** EXERCISE DIRECTIONS **
Copy every line of the records below where the word "related" occurs.

INPUT MATERIAL: Begin

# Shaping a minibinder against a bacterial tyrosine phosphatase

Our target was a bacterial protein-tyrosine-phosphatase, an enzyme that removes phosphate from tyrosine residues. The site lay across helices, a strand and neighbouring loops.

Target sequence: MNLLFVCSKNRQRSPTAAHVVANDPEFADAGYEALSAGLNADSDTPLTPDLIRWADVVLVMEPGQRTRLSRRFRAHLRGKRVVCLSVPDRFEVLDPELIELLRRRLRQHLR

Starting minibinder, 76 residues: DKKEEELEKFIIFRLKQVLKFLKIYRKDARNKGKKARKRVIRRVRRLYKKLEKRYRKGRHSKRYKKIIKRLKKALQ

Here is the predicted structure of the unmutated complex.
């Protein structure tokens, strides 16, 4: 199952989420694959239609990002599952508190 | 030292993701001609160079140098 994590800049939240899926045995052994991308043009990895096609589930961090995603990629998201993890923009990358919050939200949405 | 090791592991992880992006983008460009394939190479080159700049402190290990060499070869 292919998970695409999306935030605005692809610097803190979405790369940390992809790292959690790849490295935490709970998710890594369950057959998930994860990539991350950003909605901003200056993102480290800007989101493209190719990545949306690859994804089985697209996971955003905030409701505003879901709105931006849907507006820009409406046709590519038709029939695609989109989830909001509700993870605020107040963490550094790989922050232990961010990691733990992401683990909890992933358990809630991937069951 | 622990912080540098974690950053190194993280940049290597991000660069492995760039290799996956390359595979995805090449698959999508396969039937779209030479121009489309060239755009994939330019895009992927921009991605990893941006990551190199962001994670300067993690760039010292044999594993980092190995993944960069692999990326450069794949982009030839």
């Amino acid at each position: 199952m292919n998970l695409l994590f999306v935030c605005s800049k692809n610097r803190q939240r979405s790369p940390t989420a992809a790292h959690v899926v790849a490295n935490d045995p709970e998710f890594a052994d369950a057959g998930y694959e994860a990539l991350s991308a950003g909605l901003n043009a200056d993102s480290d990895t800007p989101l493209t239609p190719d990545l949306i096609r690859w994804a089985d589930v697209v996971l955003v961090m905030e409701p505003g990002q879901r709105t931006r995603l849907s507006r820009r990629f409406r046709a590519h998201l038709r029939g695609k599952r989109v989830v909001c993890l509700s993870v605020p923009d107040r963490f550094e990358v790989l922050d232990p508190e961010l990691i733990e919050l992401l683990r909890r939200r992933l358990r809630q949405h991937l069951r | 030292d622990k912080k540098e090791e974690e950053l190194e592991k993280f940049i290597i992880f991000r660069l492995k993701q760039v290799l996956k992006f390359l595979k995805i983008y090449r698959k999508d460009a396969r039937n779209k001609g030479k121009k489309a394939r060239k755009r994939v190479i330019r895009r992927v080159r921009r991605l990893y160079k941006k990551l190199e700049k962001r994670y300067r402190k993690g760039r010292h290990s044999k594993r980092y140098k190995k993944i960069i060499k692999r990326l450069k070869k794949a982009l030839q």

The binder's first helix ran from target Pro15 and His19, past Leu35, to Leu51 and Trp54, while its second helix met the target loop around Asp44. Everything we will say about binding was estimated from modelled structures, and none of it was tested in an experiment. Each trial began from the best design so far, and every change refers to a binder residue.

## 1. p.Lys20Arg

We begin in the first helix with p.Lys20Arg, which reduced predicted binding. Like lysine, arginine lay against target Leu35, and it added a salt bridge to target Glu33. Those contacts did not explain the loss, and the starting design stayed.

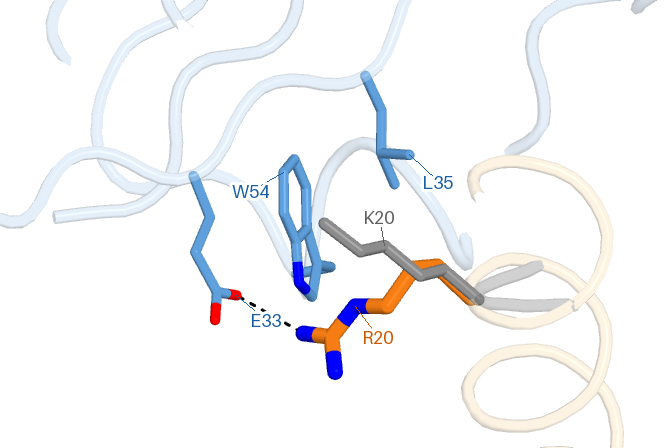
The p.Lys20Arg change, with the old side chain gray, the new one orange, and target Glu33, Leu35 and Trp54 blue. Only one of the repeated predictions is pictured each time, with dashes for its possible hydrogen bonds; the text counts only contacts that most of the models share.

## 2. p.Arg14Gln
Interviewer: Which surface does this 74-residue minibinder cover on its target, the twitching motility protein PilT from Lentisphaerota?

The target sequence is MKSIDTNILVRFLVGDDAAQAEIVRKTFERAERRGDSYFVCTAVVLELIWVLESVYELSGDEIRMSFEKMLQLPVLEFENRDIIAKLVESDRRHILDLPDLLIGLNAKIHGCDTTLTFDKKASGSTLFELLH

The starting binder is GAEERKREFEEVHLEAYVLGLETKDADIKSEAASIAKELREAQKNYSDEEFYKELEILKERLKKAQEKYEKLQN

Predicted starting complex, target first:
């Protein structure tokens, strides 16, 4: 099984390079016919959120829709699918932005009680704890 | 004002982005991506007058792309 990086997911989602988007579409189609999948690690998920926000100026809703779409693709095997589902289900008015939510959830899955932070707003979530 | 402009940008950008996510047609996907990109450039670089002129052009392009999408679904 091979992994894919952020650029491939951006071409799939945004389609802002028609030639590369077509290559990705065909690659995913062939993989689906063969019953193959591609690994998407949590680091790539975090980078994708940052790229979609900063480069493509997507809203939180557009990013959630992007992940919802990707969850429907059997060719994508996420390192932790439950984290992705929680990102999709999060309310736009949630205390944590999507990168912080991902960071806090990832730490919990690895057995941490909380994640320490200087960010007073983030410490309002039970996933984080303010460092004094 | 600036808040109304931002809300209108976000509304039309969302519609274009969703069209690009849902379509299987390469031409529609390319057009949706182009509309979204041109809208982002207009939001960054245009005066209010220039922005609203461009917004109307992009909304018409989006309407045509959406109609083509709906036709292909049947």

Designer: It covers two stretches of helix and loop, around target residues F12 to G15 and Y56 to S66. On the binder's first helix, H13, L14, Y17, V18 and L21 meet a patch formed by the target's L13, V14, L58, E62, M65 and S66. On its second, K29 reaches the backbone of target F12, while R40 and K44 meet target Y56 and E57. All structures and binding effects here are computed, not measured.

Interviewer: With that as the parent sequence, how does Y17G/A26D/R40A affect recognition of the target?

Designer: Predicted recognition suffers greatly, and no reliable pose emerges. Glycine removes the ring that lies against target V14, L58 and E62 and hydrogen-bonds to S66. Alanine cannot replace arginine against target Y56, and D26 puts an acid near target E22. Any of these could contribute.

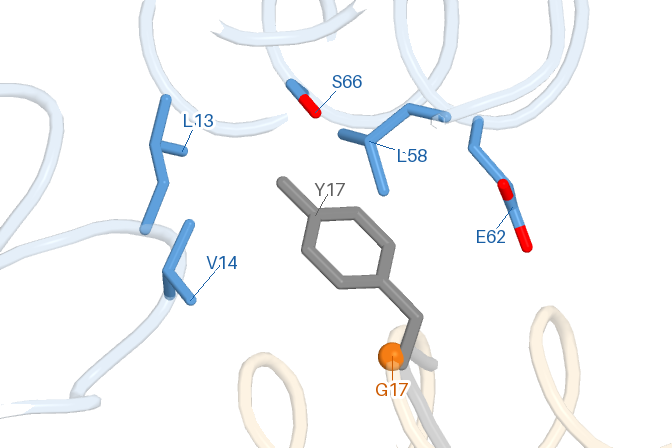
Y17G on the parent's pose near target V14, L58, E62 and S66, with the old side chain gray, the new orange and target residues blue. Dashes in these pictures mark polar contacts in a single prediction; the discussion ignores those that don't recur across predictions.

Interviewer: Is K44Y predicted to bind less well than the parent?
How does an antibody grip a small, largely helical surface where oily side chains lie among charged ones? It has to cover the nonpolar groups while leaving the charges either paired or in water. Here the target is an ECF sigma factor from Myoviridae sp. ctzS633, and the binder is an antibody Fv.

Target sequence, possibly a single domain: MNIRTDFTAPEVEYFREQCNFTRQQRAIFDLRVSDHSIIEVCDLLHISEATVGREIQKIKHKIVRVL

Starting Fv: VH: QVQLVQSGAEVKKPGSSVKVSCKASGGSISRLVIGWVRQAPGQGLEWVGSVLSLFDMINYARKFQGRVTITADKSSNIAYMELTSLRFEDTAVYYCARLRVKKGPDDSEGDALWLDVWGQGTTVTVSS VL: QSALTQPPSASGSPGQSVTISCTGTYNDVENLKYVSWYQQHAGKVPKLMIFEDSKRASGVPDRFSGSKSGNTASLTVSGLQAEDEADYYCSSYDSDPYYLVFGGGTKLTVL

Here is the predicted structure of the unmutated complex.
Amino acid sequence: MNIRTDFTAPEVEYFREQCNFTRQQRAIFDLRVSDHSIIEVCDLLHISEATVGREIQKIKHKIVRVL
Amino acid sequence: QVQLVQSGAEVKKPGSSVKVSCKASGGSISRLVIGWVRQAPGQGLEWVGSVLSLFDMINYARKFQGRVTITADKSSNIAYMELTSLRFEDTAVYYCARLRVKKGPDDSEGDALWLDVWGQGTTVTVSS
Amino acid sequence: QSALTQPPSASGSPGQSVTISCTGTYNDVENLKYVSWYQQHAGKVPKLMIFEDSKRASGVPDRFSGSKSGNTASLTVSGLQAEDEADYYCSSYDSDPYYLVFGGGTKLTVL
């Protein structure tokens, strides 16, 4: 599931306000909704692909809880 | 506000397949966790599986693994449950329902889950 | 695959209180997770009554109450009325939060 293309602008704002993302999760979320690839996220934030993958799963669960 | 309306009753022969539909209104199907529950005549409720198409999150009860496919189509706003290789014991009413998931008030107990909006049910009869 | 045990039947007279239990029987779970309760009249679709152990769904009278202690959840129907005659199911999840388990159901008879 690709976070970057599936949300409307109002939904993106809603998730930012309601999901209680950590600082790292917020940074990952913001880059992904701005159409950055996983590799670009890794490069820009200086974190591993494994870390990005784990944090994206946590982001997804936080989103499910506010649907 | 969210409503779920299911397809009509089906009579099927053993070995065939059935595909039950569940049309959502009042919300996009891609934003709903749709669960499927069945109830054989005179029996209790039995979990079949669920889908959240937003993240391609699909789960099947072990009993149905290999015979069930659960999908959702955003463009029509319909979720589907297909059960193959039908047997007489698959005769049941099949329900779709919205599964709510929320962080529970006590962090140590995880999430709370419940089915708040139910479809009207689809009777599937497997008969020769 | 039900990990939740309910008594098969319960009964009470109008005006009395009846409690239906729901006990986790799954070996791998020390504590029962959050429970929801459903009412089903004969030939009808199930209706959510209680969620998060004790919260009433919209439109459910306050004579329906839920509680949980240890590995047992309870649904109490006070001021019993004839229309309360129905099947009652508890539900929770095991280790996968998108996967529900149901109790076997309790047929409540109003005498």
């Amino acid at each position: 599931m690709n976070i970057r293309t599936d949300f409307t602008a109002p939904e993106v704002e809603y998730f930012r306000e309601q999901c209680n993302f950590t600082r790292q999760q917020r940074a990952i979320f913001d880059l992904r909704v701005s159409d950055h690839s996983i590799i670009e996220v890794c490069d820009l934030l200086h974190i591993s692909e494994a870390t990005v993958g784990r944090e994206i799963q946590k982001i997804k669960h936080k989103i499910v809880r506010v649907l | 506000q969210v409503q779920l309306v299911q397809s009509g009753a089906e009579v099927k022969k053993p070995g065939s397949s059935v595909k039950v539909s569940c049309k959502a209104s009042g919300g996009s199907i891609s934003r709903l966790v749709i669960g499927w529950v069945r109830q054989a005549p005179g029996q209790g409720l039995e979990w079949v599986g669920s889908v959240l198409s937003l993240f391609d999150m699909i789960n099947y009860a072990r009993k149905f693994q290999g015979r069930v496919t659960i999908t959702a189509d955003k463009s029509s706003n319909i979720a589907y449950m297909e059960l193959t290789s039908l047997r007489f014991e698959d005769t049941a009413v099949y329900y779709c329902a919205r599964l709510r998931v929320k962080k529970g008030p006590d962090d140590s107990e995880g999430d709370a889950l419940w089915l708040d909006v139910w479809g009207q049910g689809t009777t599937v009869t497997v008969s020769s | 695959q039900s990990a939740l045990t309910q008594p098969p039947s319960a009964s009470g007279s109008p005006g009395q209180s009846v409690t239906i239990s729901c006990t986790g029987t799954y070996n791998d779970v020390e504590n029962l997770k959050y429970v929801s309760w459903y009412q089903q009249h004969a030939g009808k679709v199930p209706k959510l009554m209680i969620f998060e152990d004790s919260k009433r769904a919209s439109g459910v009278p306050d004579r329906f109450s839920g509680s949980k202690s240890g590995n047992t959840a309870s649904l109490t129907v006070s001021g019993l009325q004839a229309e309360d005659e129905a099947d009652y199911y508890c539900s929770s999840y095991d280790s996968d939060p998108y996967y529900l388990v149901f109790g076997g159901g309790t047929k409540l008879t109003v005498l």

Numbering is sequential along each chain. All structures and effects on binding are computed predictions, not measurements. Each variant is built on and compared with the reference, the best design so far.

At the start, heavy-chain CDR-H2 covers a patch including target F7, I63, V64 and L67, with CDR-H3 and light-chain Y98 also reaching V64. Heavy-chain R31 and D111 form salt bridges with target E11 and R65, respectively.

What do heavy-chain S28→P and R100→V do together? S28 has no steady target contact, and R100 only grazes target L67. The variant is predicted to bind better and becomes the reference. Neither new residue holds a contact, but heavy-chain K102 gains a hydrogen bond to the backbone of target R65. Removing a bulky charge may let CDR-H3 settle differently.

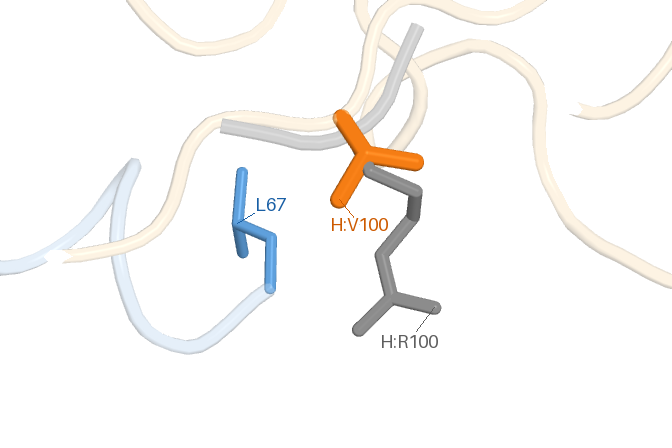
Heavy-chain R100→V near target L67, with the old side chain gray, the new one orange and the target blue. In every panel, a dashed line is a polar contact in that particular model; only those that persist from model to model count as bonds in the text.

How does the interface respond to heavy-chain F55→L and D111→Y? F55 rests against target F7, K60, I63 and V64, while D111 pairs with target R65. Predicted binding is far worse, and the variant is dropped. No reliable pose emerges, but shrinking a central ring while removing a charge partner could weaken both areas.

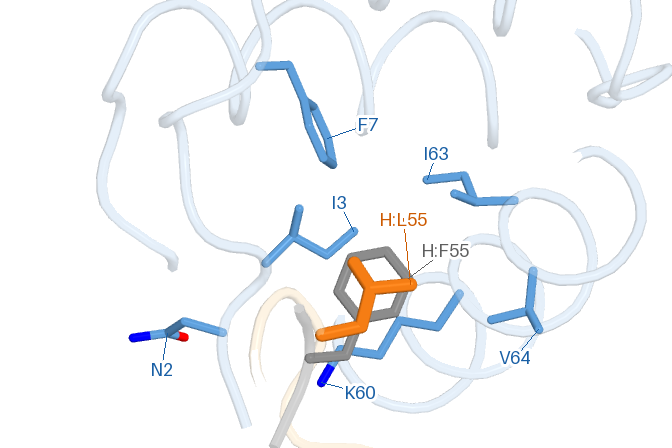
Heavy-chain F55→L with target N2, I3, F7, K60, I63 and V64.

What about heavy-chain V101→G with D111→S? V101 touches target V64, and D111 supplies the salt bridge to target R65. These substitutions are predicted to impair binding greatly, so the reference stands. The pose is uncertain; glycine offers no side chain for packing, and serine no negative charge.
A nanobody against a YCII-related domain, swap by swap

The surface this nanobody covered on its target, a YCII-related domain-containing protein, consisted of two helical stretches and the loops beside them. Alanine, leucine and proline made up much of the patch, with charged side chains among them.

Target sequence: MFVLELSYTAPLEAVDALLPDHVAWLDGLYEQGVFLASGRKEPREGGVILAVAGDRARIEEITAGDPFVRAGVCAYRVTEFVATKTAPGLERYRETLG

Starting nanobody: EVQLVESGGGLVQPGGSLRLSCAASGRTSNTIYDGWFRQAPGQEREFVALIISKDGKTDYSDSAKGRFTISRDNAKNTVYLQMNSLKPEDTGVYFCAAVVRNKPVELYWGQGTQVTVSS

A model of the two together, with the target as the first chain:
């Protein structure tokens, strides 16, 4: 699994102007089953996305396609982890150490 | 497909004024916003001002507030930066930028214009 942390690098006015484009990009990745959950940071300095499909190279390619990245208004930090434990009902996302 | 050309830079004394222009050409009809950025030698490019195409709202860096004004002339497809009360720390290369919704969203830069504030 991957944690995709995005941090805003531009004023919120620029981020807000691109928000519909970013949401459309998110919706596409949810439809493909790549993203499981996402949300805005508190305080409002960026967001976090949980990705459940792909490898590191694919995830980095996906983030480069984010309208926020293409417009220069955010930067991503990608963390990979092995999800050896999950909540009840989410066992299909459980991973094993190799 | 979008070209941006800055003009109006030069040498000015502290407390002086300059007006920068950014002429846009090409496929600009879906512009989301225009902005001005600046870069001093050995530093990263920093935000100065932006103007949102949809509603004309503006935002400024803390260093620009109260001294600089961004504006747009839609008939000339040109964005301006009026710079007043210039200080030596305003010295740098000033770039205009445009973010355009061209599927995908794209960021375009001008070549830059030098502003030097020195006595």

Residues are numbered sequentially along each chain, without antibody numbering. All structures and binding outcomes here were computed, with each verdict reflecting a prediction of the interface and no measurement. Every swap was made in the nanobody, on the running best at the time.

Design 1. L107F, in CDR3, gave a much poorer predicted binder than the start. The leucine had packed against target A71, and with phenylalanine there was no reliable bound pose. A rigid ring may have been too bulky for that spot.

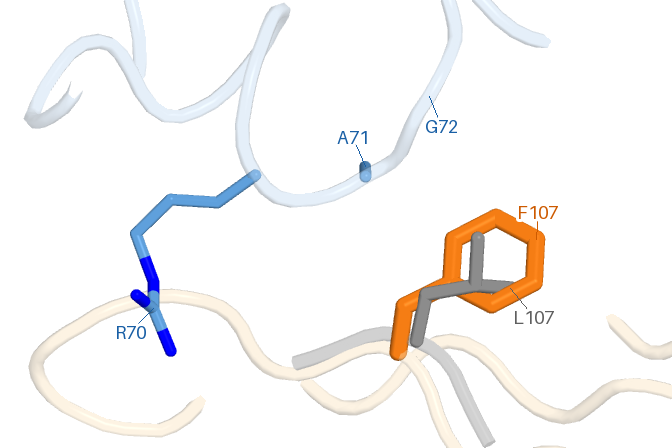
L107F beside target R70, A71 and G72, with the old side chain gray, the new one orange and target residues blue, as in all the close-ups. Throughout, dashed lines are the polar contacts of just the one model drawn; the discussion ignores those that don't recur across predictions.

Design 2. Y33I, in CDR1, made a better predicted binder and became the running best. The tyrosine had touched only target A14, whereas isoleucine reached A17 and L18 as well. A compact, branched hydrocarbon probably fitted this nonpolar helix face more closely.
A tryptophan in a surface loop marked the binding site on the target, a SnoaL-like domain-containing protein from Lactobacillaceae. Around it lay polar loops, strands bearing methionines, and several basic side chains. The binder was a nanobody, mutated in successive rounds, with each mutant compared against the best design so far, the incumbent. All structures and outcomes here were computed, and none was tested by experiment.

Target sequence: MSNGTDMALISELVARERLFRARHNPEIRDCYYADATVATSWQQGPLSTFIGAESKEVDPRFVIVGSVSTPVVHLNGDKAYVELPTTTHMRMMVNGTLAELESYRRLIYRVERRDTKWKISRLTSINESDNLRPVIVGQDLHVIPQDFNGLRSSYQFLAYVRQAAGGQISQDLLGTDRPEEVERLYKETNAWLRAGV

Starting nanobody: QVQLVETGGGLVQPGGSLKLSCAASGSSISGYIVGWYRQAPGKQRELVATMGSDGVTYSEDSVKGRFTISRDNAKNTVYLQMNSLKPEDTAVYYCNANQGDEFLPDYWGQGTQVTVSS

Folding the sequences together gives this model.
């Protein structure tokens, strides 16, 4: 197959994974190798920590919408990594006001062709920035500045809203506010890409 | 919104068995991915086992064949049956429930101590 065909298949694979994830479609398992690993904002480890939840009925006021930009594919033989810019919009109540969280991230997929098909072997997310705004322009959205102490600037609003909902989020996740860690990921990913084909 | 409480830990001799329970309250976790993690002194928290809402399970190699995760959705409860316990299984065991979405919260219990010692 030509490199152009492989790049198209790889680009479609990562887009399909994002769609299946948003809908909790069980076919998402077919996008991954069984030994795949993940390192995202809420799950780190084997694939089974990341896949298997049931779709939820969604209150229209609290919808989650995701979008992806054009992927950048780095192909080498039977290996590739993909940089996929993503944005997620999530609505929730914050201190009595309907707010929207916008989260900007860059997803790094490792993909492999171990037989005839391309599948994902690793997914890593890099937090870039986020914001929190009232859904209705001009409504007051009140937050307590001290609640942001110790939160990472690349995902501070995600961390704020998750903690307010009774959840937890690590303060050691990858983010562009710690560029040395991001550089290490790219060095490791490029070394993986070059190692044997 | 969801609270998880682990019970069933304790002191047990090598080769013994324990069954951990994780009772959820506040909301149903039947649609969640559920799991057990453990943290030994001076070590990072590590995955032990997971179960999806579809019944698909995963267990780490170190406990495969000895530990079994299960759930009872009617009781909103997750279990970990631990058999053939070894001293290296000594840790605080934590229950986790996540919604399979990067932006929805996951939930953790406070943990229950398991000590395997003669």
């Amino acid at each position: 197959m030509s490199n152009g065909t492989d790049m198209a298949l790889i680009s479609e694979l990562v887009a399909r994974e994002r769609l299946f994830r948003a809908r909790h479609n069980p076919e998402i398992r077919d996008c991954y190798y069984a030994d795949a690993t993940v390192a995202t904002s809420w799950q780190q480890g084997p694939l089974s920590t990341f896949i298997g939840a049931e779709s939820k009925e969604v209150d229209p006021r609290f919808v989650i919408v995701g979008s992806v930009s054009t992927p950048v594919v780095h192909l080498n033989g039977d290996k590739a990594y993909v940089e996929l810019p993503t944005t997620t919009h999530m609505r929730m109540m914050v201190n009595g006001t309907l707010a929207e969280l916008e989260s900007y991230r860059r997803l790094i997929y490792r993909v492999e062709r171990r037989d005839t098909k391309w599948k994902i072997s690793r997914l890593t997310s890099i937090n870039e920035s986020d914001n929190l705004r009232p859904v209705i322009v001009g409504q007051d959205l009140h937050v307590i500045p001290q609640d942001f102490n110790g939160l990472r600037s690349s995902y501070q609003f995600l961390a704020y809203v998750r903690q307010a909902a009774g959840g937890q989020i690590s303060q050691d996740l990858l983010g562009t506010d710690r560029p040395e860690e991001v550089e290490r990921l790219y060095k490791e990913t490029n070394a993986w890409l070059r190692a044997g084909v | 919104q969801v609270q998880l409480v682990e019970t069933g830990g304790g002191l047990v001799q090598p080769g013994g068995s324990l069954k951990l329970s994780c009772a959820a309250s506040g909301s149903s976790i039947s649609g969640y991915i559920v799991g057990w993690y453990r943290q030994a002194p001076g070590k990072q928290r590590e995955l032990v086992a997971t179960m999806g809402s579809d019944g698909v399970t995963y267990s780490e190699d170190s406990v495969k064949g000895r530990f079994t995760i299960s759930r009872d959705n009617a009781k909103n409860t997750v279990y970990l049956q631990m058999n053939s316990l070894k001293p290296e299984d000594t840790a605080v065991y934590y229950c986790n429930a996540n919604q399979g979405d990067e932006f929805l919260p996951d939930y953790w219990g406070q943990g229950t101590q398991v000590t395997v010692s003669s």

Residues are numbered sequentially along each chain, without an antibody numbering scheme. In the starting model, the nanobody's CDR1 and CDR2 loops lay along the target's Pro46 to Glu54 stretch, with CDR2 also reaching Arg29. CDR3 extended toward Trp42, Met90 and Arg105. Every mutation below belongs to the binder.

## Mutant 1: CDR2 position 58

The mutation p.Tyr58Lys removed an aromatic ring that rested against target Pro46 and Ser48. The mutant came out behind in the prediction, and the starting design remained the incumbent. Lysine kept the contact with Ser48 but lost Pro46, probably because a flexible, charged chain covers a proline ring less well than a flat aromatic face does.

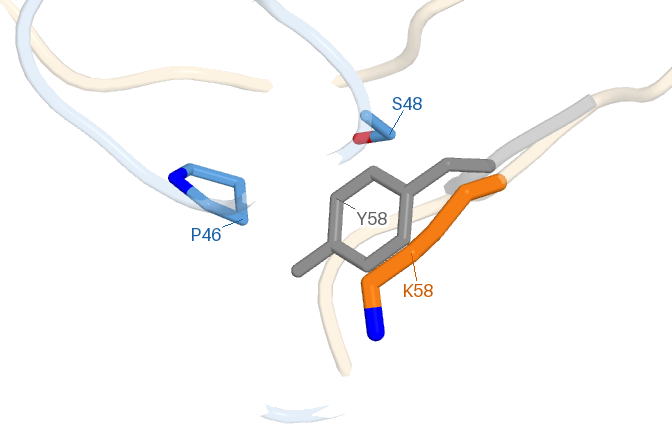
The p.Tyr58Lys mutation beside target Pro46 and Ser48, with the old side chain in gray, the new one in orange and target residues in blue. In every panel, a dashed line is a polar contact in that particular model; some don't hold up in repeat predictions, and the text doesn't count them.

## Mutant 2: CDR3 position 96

INPUT MATERIAL: End

** EXERCISE ANSWER **
A nanobody against a YCII-related domain, swap by swap
The surface this nanobody covered on its target, a YCII-related domain-containing protein, consisted of two helical stretches and the loops beside them. Alanine, leucine and proline made up much of the patch, with charged side chains among them.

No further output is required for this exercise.